As mentioned, multisig cold wallets remain one of the best security solutions, but you must take extra precautions to minimize risks, including:
- Use a higher threshold (e.g., 4-of-7 Instead of 2-of-3): More required signatures = harder for an attacker to compromise enough keys.
- Implement multilayer authentication: Combine passwords, biometrics and hardware security modules (HSMs) for key access.
- Shamir’s Secret Sharing: Split private keys into multiple fragments that need to be reconstructed to use the original key.
- Air-gapped signing devices: Use offline devices to sign transactions, preventing remote hacking attempts.
- Distribute keys geographically: Store keys in different locations or with separate custodians to avoid a single point of failure.
- Key rotation policy: Regularly change key holders and regenerate keys to reduce the risk of compromised access.
- Regular security audits: Hire third-party experts to review your wallet setup and detect vulnerabilities.
- Independent co-signers: Involve external security firms or trusted third parties as one of the signers to prevent insider collusion.
- Access logging and alerts: Use logging systems to monitor key usage and receive alerts for suspicious activity.
- Multiparty computation (MPC): Use cryptographic protocols where private keys are never fully assembled, adding an extra layer of security.
Did you know? Shamir’s Secret Sharing, introduced by Israeli cryptographer Adi Shamir in 1979, is a cryptographic algorithm that divides a secret into multiple parts. Only when a sufficient number of these parts can be combined can the original secret be reconstructed, ensuring that partial knowledge doesn’t compromise the entire secret.
Are multisig cold wallets still worth it?
Multisig cold wallets are still one of the best options for those looking to protect their cryptocurrency assets from theft and fraud. However, their complexity and the potential for vulnerabilities, especially in the case of supply chain attacks, should not be overlooked.
Yes, multisig cold wallets remain one of the best security options for storing large amounts of cryptocurrency.

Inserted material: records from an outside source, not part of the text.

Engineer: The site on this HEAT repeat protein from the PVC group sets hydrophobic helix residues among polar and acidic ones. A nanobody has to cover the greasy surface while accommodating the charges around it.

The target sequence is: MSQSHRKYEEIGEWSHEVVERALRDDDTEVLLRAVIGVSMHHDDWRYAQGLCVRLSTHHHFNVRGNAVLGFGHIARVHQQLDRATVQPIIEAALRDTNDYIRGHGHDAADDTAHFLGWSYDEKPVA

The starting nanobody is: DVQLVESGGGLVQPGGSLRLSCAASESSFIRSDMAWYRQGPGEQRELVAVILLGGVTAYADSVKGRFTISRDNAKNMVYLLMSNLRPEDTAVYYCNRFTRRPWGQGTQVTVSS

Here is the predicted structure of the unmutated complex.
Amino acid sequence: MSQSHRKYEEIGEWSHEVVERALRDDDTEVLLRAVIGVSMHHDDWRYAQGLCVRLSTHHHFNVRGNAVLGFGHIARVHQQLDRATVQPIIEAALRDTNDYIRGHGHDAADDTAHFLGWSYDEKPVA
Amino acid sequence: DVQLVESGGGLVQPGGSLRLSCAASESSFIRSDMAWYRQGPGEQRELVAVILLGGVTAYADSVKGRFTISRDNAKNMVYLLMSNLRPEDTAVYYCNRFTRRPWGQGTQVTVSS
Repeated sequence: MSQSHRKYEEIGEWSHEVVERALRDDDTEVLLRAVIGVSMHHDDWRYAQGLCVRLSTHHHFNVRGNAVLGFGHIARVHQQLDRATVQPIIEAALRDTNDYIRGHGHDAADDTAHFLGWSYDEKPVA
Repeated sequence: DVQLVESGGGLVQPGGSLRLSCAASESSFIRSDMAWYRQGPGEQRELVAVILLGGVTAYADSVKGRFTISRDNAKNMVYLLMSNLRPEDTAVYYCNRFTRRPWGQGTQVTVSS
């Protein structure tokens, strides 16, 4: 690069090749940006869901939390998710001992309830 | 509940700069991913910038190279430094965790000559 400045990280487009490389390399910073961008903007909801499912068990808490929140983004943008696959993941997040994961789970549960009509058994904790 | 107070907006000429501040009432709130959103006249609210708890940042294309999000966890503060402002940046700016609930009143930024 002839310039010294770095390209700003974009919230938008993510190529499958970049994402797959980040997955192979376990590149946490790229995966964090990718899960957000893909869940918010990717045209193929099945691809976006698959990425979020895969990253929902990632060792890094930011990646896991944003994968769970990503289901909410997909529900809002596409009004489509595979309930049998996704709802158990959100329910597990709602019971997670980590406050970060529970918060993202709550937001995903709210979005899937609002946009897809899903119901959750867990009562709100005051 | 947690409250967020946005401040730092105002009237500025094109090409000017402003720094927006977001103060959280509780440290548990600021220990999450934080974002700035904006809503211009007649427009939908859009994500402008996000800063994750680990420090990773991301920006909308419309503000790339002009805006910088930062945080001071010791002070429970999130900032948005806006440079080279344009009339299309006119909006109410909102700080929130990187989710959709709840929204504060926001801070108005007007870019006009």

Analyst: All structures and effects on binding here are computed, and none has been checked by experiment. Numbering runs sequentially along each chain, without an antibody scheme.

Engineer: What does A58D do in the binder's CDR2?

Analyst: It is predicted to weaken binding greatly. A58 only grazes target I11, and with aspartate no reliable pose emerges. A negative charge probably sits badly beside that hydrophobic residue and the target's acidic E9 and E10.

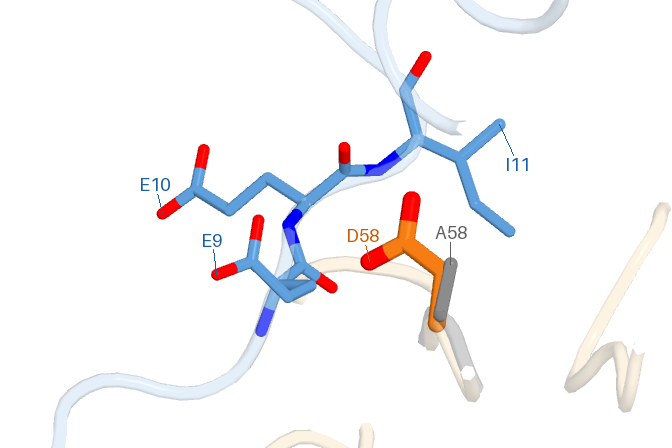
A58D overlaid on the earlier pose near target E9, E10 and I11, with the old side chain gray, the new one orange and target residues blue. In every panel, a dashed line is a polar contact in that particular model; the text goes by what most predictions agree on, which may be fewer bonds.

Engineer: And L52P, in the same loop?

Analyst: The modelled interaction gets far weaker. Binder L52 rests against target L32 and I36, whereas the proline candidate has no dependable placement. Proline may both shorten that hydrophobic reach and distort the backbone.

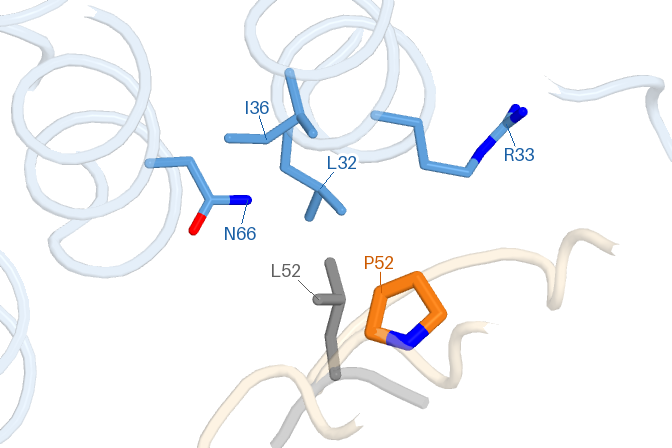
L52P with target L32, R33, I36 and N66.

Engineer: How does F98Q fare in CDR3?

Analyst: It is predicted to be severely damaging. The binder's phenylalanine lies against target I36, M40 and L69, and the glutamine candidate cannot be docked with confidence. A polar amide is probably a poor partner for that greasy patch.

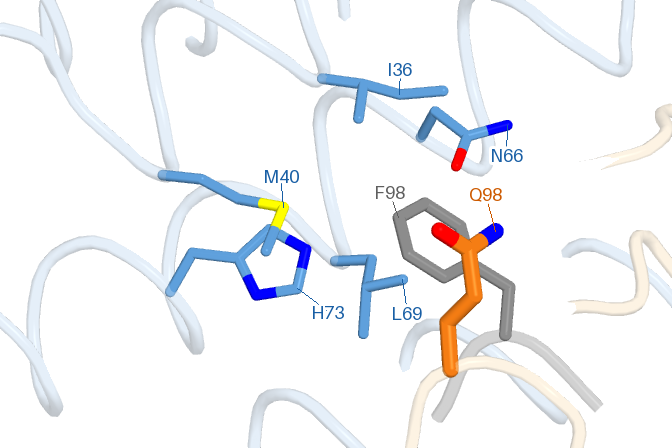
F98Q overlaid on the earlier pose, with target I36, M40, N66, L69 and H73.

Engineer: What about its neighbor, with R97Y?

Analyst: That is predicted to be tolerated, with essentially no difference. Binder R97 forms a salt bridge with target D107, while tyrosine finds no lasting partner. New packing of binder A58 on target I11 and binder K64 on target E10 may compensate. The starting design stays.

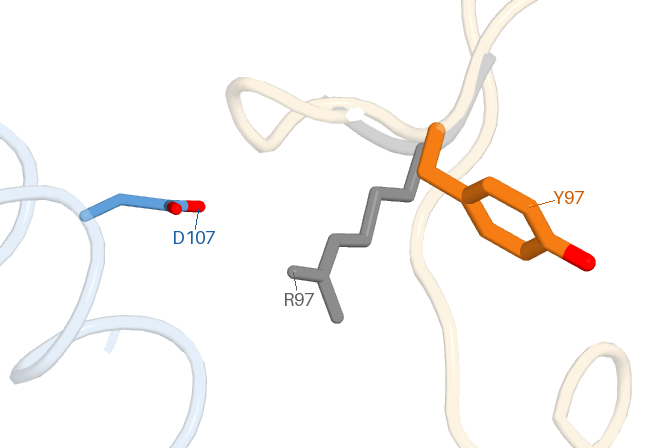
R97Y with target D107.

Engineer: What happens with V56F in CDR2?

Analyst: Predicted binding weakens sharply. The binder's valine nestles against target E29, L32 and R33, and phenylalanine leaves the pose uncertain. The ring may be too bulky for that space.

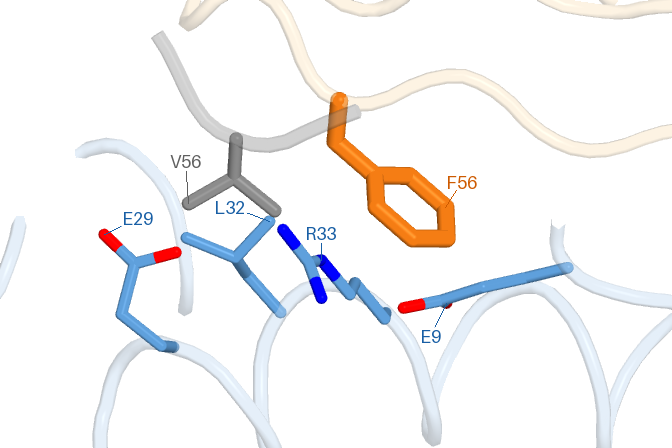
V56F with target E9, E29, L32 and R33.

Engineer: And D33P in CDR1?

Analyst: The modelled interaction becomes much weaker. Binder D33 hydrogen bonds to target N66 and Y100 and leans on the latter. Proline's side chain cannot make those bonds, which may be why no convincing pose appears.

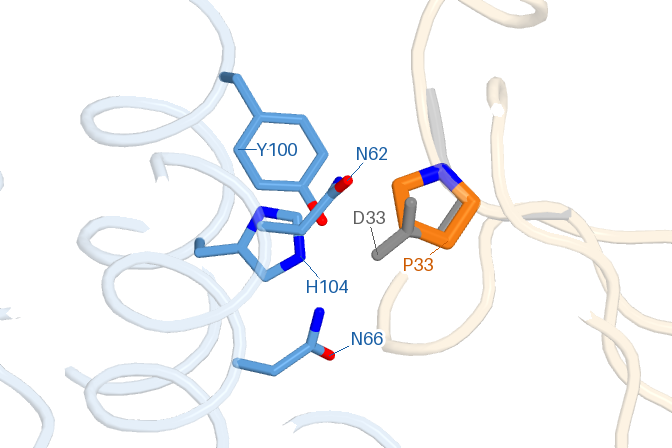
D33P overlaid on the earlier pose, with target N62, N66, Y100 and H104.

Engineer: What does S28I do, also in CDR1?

However, they aren’t foolproof.
The Bybit hack of February 2025 is a wake-up call: Even sophisticated multisig cold wallets can be compromised through supply chain attacks, where attackers exploit vulnerabilities in the systems or hardware used to generate or store the private keys.
This attack underscores the importance of not relying solely on the technical setup of multisig wallets but also considering the broader security ecosystem, including the physical security of the devices and the integrity of key management processes.
Thus, while multisig cold wallets offer strong protection, they also come with their own set of challenges. The complexity of setting up and managing a multisig system, the risk of losing keys and potential vulnerabilities to physical threats can create difficulties, especially for less experienced users. Additionally, the slower transaction approval process can be an inconvenience in time-sensitive situations.
Ultimately, deciding whether multisig cold wallets are the right choice for your digital asset security depends on balancing their advantages against their limitations. If you are managing substantial cryptocurrency holdings and can handle the complexity, multisig wallets provide a high level of security that is hard to match with traditional wallets. On the other hand, if you’re not prepared to invest in the necessary infrastructure or cannot manage multiple keys securely, simpler wallet solutions may be more suitable.
It’s also crucial to keep in mind that no security measure is entirely risk-free. As seen in recent hacks, the broader security landscape plays a significant role in protecting your assets. For multisig cold wallets to be truly effective, keyholders must remain vigilant, maintain strong cybersecurity practices, and regularly assess potential risks.